The records
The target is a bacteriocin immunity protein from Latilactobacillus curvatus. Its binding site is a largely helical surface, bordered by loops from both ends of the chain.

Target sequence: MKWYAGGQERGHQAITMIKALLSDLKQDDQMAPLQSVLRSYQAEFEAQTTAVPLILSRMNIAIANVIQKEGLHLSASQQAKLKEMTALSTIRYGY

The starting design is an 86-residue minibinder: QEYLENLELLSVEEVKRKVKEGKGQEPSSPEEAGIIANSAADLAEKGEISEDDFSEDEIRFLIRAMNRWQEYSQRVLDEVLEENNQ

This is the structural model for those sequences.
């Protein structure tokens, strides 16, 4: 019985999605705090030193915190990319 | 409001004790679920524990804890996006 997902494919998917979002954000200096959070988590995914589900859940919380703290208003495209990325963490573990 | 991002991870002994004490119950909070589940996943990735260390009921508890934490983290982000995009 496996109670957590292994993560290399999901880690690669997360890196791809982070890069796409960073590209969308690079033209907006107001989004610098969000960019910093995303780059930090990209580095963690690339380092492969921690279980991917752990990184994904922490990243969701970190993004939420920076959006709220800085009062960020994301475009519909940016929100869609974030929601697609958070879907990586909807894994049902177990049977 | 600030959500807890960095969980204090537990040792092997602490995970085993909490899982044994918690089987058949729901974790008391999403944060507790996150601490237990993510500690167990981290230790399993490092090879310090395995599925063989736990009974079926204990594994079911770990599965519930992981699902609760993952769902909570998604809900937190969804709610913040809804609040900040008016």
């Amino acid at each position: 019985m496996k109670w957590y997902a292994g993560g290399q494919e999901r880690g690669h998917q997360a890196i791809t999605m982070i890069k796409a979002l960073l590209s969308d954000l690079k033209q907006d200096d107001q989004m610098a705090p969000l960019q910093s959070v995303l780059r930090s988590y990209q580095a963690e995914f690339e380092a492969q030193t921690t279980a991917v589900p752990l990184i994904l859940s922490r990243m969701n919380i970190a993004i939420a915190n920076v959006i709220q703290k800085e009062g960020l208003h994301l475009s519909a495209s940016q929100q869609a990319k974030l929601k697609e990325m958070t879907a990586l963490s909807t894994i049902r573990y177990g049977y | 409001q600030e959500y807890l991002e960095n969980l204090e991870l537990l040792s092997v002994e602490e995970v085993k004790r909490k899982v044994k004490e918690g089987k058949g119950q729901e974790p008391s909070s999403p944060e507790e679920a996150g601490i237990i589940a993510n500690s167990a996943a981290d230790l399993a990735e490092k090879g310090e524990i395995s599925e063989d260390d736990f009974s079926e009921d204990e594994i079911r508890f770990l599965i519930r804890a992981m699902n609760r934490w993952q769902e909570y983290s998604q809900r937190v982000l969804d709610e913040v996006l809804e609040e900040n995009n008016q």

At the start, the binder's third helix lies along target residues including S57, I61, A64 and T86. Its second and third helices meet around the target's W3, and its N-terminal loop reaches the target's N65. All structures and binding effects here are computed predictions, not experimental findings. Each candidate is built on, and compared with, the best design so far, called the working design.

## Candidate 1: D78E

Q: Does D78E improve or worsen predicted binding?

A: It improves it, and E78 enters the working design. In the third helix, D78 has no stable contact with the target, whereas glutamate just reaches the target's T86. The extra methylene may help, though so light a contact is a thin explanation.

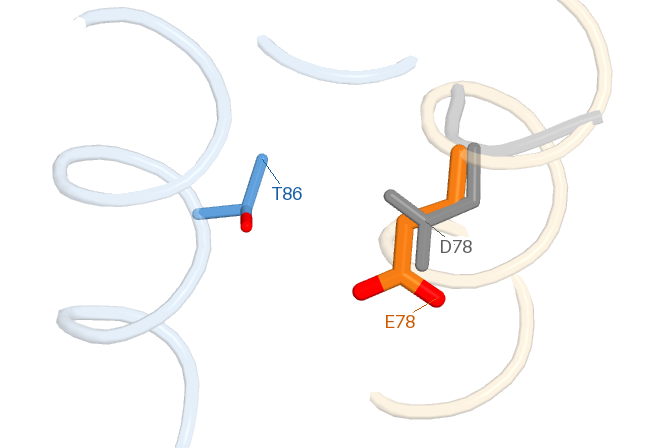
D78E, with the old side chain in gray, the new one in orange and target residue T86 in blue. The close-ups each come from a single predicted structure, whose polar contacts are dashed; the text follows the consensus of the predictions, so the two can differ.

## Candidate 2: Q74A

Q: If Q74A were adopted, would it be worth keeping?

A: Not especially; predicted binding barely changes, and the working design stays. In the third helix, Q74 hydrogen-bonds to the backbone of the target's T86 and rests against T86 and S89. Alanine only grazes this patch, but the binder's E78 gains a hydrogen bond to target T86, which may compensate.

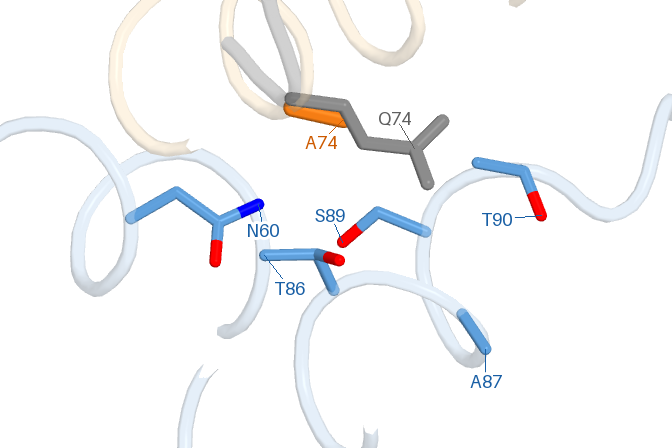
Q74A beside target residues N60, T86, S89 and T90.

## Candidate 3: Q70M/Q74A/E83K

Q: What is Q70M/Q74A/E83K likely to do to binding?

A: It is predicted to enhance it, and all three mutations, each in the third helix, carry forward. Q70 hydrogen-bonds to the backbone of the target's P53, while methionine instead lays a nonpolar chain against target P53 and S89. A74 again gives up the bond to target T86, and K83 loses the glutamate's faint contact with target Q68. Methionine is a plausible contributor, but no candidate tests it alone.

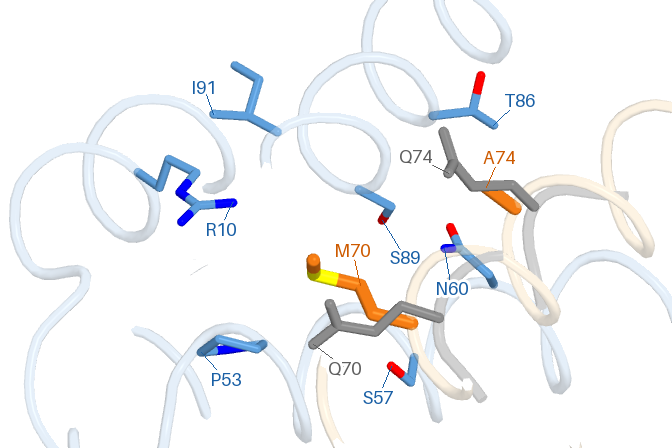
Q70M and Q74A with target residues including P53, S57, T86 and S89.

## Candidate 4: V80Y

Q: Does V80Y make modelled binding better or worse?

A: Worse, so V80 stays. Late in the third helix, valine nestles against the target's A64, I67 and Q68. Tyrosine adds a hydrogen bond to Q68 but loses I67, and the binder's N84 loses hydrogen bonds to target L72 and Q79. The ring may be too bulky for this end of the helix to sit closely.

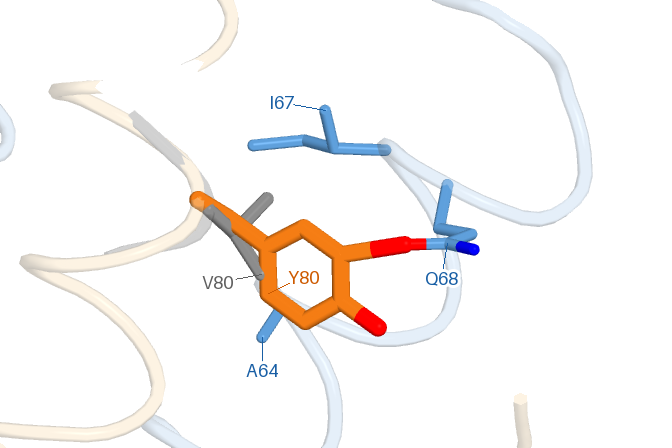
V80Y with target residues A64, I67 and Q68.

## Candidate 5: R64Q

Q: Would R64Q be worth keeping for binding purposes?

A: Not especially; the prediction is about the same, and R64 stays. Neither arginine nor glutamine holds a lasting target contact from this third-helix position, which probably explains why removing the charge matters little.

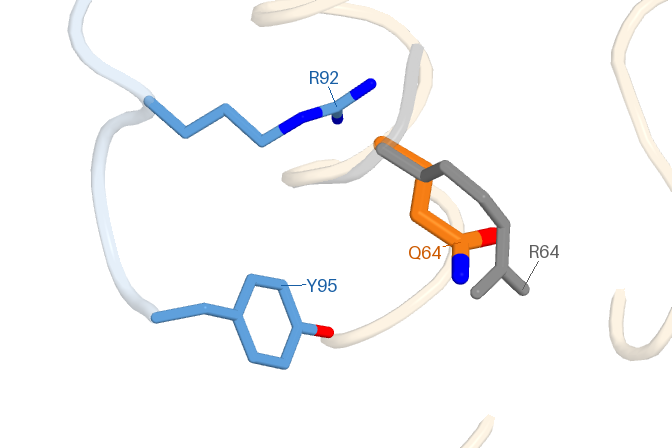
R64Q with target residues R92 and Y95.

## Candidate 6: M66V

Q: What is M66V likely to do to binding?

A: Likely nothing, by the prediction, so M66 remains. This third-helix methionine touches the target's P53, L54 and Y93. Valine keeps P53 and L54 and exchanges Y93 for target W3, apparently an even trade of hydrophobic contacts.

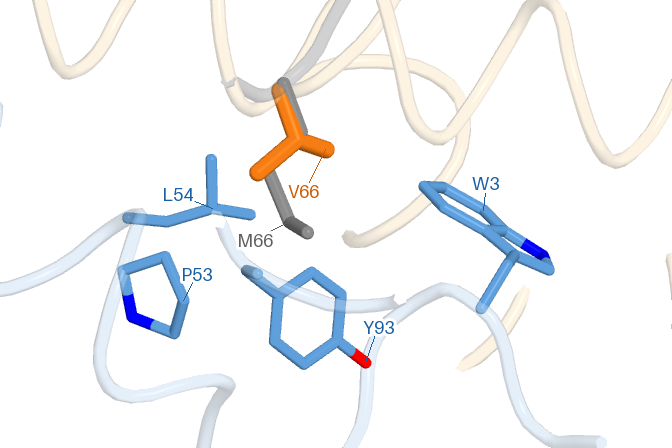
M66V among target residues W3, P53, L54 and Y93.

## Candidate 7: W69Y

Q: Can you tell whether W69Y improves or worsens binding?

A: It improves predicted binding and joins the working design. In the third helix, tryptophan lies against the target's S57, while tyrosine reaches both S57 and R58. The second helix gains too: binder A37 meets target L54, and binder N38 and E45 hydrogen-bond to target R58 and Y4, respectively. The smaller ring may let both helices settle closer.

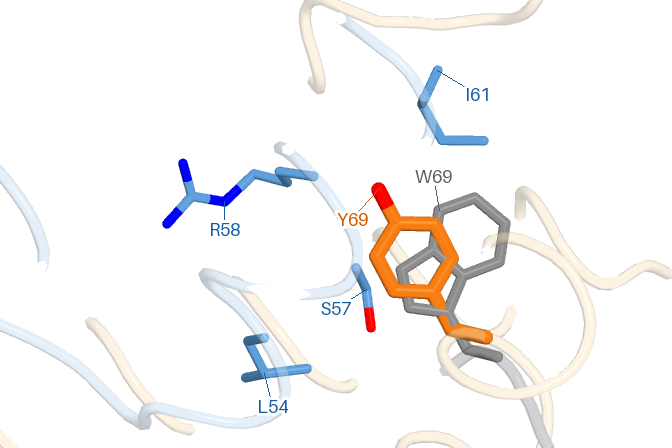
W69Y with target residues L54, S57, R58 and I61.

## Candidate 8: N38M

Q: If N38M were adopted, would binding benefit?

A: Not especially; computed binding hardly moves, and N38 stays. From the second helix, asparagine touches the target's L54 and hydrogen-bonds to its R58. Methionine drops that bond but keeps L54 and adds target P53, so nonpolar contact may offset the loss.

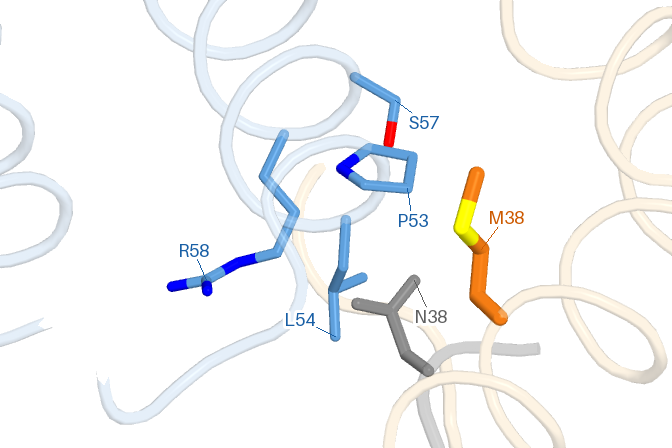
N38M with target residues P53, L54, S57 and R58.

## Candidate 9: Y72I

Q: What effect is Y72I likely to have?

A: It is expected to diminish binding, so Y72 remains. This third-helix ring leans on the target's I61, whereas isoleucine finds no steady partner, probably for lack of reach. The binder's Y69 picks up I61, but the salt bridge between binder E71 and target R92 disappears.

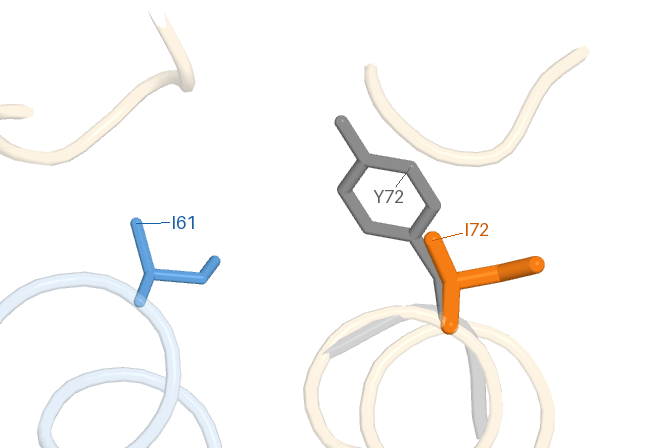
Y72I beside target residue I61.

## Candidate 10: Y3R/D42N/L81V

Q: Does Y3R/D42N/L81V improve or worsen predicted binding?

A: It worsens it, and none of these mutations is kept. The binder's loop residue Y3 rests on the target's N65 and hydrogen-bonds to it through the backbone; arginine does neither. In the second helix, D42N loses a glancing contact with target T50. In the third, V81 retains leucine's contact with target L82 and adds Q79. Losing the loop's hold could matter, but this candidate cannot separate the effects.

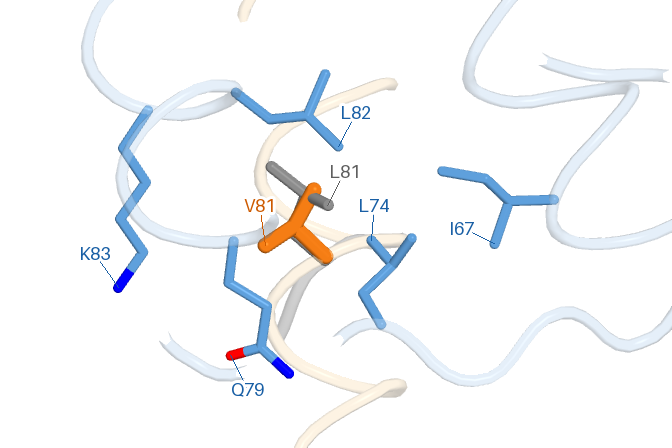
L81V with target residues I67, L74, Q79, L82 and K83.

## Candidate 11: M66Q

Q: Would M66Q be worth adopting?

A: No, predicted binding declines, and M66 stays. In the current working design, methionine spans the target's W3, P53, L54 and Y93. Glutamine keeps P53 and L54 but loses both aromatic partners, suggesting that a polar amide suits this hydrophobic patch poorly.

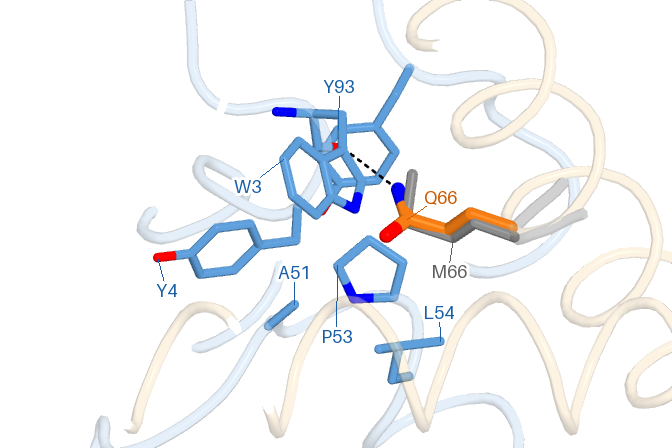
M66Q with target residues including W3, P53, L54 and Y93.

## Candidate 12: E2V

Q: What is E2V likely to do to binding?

Required action
Copy every entry above exactly as it stands, but leave the pictures out.

Output below
The target is a bacteriocin immunity protein from Latilactobacillus curvatus. Its binding site is a largely helical surface, bordered by loops from both ends of the chain.

Target sequence: MKWYAGGQERGHQAITMIKALLSDLKQDDQMAPLQSVLRSYQAEFEAQTTAVPLILSRMNIAIANVIQKEGLHLSASQQAKLKEMTALSTIRYGY

The starting design is an 86-residue minibinder: QEYLENLELLSVEEVKRKVKEGKGQEPSSPEEAGIIANSAADLAEKGEISEDDFSEDEIRFLIRAMNRWQEYSQRVLDEVLEENNQ

This is the structural model for those sequences.
């Protein structure tokens, strides 16, 4: 019985999605705090030193915190990319 | 409001004790679920524990804890996006 997902494919998917979002954000200096959070988590995914589900859940919380703290208003495209990325963490573990 | 991002991870002994004490119950909070589940996943990735260390009921508890934490983290982000995009 496996109670957590292994993560290399999901880690690669997360890196791809982070890069796409960073590209969308690079033209907006107001989004610098969000960019910093995303780059930090990209580095963690690339380092492969921690279980991917752990990184994904922490990243969701970190993004939420920076959006709220800085009062960020994301475009519909940016929100869609974030929601697609958070879907990586909807894994049902177990049977 | 600030959500807890960095969980204090537990040792092997602490995970085993909490899982044994918690089987058949729901974790008391999403944060507790996150601490237990993510500690167990981290230790399993490092090879310090395995599925063989736990009974079926204990594994079911770990599965519930992981699902609760993952769902909570998604809900937190969804709610913040809804609040900040008016």
């Amino acid at each position: 019985m496996k109670w957590y997902a292994g993560g290399q494919e999901r880690g690669h998917q997360a890196i791809t999605m982070i890069k796409a979002l960073l590209s969308d954000l690079k033209q907006d200096d107001q989004m610098a705090p969000l960019q910093s959070v995303l780059r930090s988590y990209q580095a963690e995914f690339e380092a492969q030193t921690t279980a991917v589900p752990l990184i994904l859940s922490r990243m969701n919380i970190a993004i939420a915190n920076v959006i709220q703290k800085e009062g960020l208003h994301l475009s519909a495209s940016q929100q869609a990319k974030l929601k697609e990325m958070t879907a990586l963490s909807t894994i049902r573990y177990g049977y | 409001q600030e959500y807890l991002e960095n969980l204090e991870l537990l040792s092997v002994e602490e995970v085993k004790r909490k899982v044994k004490e918690g089987k058949g119950q729901e974790p008391s909070s999403p944060e507790e679920a996150g601490i237990i589940a993510n500690s167990a996943a981290d230790l399993a990735e490092k090879g310090e524990i395995s599925e063989d260390d736990f009974s079926e009921d204990e594994i079911r508890f770990l599965i519930r804890a992981m699902n609760r934490w993952q769902e909570y983290s998604q809900r937190v982000l969804d709610e913040v996006l809804e609040e900040n995009n008016q």

At the start, the binder's third helix lies along target residues including S57, I61, A64 and T86. Its second and third helices meet around the target's W3, and its N-terminal loop reaches the target's N65. All structures and binding effects here are computed predictions, not experimental findings. Each candidate is built on, and compared with, the best design so far, called the working design.

## Candidate 1: D78E

Q: Does D78E improve or worsen predicted binding?

A: It improves it, and E78 enters the working design. In the third helix, D78 has no stable contact with the target, whereas glutamate just reaches the target's T86. The extra methylene may help, though so light a contact is a thin explanation.

D78E, with the old side chain in gray, the new one in orange and target residue T86 in blue. The close-ups each come from a single predicted structure, whose polar contacts are dashed; the text follows the consensus of the predictions, so the two can differ.

## Candidate 2: Q74A

Q: If Q74A were adopted, would it be worth keeping?

A: Not especially; predicted binding barely changes, and the working design stays. In the third helix, Q74 hydrogen-bonds to the backbone of the target's T86 and rests against T86 and S89. Alanine only grazes this patch, but the binder's E78 gains a hydrogen bond to target T86, which may compensate.

Q74A beside target residues N60, T86, S89 and T90.

## Candidate 3: Q70M/Q74A/E83K

Q: What is Q70M/Q74A/E83K likely to do to binding?

A: It is predicted to enhance it, and all three mutations, each in the third helix, carry forward. Q70 hydrogen-bonds to the backbone of the target's P53, while methionine instead lays a nonpolar chain against target P53 and S89. A74 again gives up the bond to target T86, and K83 loses the glutamate's faint contact with target Q68. Methionine is a plausible contributor, but no candidate tests it alone.

Q70M and Q74A with target residues including P53, S57, T86 and S89.

## Candidate 4: V80Y

Q: Does V80Y make modelled binding better or worse?

A: Worse, so V80 stays. Late in the third helix, valine nestles against the target's A64, I67 and Q68. Tyrosine adds a hydrogen bond to Q68 but loses I67, and the binder's N84 loses hydrogen bonds to target L72 and Q79. The ring may be too bulky for this end of the helix to sit closely.

V80Y with target residues A64, I67 and Q68.

## Candidate 5: R64Q

Q: Would R64Q be worth keeping for binding purposes?

A: Not especially; the prediction is about the same, and R64 stays. Neither arginine nor glutamine holds a lasting target contact from this third-helix position, which probably explains why removing the charge matters little.

R64Q with target residues R92 and Y95.

## Candidate 6: M66V

Q: What is M66V likely to do to binding?

A: Likely nothing, by the prediction, so M66 remains. This third-helix methionine touches the target's P53, L54 and Y93. Valine keeps P53 and L54 and exchanges Y93 for target W3, apparently an even trade of hydrophobic contacts.

M66V among target residues W3, P53, L54 and Y93.

## Candidate 7: W69Y

Q: Can you tell whether W69Y improves or worsens binding?

A: It improves predicted binding and joins the working design. In the third helix, tryptophan lies against the target's S57, while tyrosine reaches both S57 and R58. The second helix gains too: binder A37 meets target L54, and binder N38 and E45 hydrogen-bond to target R58 and Y4, respectively. The smaller ring may let both helices settle closer.

W69Y with target residues L54, S57, R58 and I61.

## Candidate 8: N38M

Q: If N38M were adopted, would binding benefit?

A: Not especially; computed binding hardly moves, and N38 stays. From the second helix, asparagine touches the target's L54 and hydrogen-bonds to its R58. Methionine drops that bond but keeps L54 and adds target P53, so nonpolar contact may offset the loss.

N38M with target residues P53, L54, S57 and R58.

## Candidate 9: Y72I

Q: What effect is Y72I likely to have?

A: It is expected to diminish binding, so Y72 remains. This third-helix ring leans on the target's I61, whereas isoleucine finds no steady partner, probably for lack of reach. The binder's Y69 picks up I61, but the salt bridge between binder E71 and target R92 disappears.

Y72I beside target residue I61.

## Candidate 10: Y3R/D42N/L81V

Q: Does Y3R/D42N/L81V improve or worsen predicted binding?

A: It worsens it, and none of these mutations is kept. The binder's loop residue Y3 rests on the target's N65 and hydrogen-bonds to it through the backbone; arginine does neither. In the second helix, D42N loses a glancing contact with target T50. In the third, V81 retains leucine's contact with target L82 and adds Q79. Losing the loop's hold could matter, but this candidate cannot separate the effects.

L81V with target residues I67, L74, Q79, L82 and K83.

## Candidate 11: M66Q

Q: Would M66Q be worth adopting?

A: No, predicted binding declines, and M66 stays. In the current working design, methionine spans the target's W3, P53, L54 and Y93. Glutamine keeps P53 and L54 but loses both aromatic partners, suggesting that a polar amide suits this hydrophobic patch poorly.

M66Q with target residues including W3, P53, L54 and Y93.

## Candidate 12: E2V

Q: What is E2V likely to do to binding?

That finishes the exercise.